%%

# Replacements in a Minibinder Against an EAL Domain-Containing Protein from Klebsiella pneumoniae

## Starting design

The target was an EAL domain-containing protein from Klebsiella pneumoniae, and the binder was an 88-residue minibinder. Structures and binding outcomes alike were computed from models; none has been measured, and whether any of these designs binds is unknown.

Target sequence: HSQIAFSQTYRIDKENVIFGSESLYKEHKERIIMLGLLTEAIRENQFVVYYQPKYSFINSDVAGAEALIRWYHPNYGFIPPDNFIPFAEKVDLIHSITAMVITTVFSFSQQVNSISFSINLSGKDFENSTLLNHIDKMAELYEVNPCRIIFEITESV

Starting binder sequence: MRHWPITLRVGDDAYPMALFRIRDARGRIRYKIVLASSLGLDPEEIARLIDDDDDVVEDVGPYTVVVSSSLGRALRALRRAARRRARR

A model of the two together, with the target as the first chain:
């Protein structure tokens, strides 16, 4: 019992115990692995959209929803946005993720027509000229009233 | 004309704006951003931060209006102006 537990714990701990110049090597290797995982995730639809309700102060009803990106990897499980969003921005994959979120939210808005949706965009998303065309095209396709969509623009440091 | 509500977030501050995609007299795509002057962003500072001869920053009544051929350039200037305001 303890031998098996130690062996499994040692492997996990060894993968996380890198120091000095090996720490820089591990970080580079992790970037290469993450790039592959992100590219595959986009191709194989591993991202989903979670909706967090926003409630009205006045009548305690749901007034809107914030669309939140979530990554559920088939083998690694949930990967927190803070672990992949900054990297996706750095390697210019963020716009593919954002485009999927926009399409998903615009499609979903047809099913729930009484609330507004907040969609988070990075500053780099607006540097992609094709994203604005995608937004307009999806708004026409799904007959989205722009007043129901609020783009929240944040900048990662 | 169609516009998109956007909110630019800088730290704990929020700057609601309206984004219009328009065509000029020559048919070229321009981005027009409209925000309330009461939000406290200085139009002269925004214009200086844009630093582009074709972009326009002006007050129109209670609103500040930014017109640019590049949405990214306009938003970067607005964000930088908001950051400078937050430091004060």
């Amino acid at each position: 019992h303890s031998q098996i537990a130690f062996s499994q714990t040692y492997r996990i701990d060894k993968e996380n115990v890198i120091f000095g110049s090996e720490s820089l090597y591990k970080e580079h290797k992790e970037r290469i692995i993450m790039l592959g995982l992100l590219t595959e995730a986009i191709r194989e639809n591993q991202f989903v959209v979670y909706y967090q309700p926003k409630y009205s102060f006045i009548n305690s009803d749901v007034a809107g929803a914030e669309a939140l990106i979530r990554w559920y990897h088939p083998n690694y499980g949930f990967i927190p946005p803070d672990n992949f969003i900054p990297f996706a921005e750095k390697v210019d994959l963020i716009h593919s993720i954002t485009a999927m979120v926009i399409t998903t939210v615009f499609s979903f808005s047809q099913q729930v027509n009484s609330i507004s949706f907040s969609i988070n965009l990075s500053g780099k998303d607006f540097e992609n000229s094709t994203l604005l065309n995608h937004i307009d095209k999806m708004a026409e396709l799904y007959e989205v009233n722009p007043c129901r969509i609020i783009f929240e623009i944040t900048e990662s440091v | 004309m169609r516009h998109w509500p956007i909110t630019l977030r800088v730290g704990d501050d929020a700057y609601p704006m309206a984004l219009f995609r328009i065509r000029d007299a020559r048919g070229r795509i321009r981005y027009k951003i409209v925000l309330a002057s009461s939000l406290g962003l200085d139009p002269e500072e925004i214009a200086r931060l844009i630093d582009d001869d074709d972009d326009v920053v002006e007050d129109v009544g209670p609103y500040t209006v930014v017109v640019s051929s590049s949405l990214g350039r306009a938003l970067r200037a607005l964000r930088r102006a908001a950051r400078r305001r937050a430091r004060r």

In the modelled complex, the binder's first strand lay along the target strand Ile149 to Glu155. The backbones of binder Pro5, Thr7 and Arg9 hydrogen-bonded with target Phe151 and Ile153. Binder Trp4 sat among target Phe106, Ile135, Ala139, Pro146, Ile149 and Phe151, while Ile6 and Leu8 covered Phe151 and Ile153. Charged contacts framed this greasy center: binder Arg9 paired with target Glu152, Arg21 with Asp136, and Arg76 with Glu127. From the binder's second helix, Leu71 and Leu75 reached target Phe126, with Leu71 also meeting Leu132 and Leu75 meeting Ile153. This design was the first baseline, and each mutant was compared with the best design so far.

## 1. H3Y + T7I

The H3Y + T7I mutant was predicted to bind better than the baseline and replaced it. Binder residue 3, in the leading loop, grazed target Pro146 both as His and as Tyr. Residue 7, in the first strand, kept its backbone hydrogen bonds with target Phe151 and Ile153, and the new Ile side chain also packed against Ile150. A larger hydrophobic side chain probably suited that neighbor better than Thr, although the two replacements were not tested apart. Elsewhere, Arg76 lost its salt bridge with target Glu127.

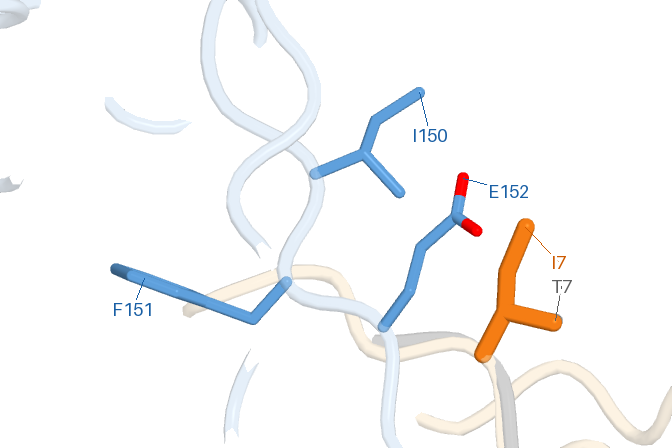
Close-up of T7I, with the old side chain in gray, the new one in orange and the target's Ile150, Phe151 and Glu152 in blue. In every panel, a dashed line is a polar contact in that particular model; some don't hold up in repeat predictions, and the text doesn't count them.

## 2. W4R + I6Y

%%
%%

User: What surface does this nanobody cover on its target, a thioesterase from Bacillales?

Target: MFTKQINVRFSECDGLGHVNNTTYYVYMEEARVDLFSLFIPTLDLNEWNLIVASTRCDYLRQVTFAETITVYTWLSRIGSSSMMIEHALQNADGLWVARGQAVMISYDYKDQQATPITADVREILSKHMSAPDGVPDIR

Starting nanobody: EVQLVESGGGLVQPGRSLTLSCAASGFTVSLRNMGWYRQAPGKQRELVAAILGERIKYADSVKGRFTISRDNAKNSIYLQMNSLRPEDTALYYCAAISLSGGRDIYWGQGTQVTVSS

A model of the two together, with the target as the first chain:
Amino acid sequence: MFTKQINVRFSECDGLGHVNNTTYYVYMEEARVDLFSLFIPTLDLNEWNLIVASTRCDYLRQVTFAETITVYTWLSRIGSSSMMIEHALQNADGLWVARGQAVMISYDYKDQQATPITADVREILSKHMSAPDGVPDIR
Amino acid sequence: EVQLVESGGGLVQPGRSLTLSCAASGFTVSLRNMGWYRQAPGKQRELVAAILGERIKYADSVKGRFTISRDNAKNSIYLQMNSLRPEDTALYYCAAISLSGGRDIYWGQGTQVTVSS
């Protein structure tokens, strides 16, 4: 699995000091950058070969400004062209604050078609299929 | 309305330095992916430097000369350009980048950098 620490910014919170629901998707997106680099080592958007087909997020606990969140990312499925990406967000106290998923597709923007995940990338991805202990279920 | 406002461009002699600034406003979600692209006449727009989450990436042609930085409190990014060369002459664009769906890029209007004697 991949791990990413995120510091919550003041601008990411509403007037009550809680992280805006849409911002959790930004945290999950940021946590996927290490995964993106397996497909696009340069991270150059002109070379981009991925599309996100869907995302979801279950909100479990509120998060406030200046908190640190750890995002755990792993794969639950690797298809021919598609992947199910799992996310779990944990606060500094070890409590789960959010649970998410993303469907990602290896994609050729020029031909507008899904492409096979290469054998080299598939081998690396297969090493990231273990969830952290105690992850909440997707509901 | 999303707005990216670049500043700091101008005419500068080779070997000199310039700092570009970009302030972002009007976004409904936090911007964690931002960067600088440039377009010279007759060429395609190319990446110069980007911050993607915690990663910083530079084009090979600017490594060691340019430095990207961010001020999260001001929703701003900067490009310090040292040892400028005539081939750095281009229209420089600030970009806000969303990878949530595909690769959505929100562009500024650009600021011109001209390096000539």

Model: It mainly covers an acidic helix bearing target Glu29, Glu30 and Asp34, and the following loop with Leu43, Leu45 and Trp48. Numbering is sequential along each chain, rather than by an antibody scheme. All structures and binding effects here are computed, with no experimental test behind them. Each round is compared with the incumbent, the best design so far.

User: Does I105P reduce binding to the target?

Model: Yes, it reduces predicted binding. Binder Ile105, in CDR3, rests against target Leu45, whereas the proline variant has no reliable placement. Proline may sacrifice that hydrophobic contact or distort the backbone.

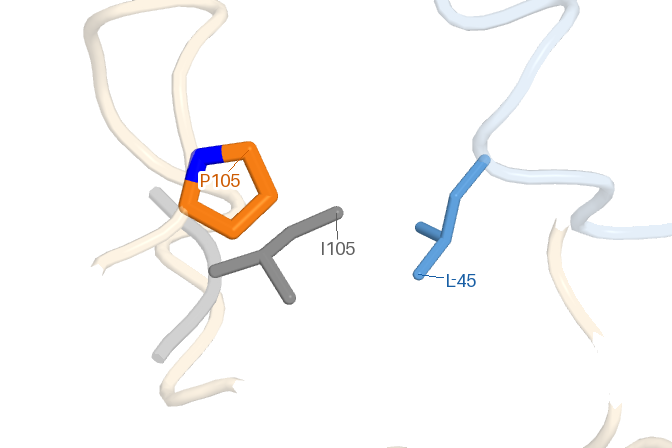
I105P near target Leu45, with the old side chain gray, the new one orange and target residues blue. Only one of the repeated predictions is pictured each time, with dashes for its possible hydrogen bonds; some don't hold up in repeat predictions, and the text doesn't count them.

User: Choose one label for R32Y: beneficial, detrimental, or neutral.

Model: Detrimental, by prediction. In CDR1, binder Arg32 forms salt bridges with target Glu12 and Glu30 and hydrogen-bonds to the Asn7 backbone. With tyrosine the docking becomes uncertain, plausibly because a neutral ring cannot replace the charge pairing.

%%

> **Work to be completed**: Extract from the material above the stretch running from the line containing "Model: Yes, it" through the line containing "Model: Detrimental, by". Keep the text exact and the pictures out.

> **Problem solution**:
Model: Yes, it reduces predicted binding. Binder Ile105, in CDR3, rests against target Leu45, whereas the proline variant has no reliable placement. Proline may sacrifice that hydrophobic contact or distort the backbone.

I105P near target Leu45, with the old side chain gray, the new one orange and target residues blue. Only one of the repeated predictions is pictured each time, with dashes for its possible hydrogen bonds; some don't hold up in repeat predictions, and the text doesn't count them.

User: Choose one label for R32Y: beneficial, detrimental, or neutral.

Model: Detrimental, by prediction. In CDR1, binder Arg32 forms salt bridges with target Glu12 and Glu30 and hydrogen-bonds to the Asn7 backbone. With tyrosine the docking becomes uncertain, plausibly because a neutral ring cannot replace the charge pairing.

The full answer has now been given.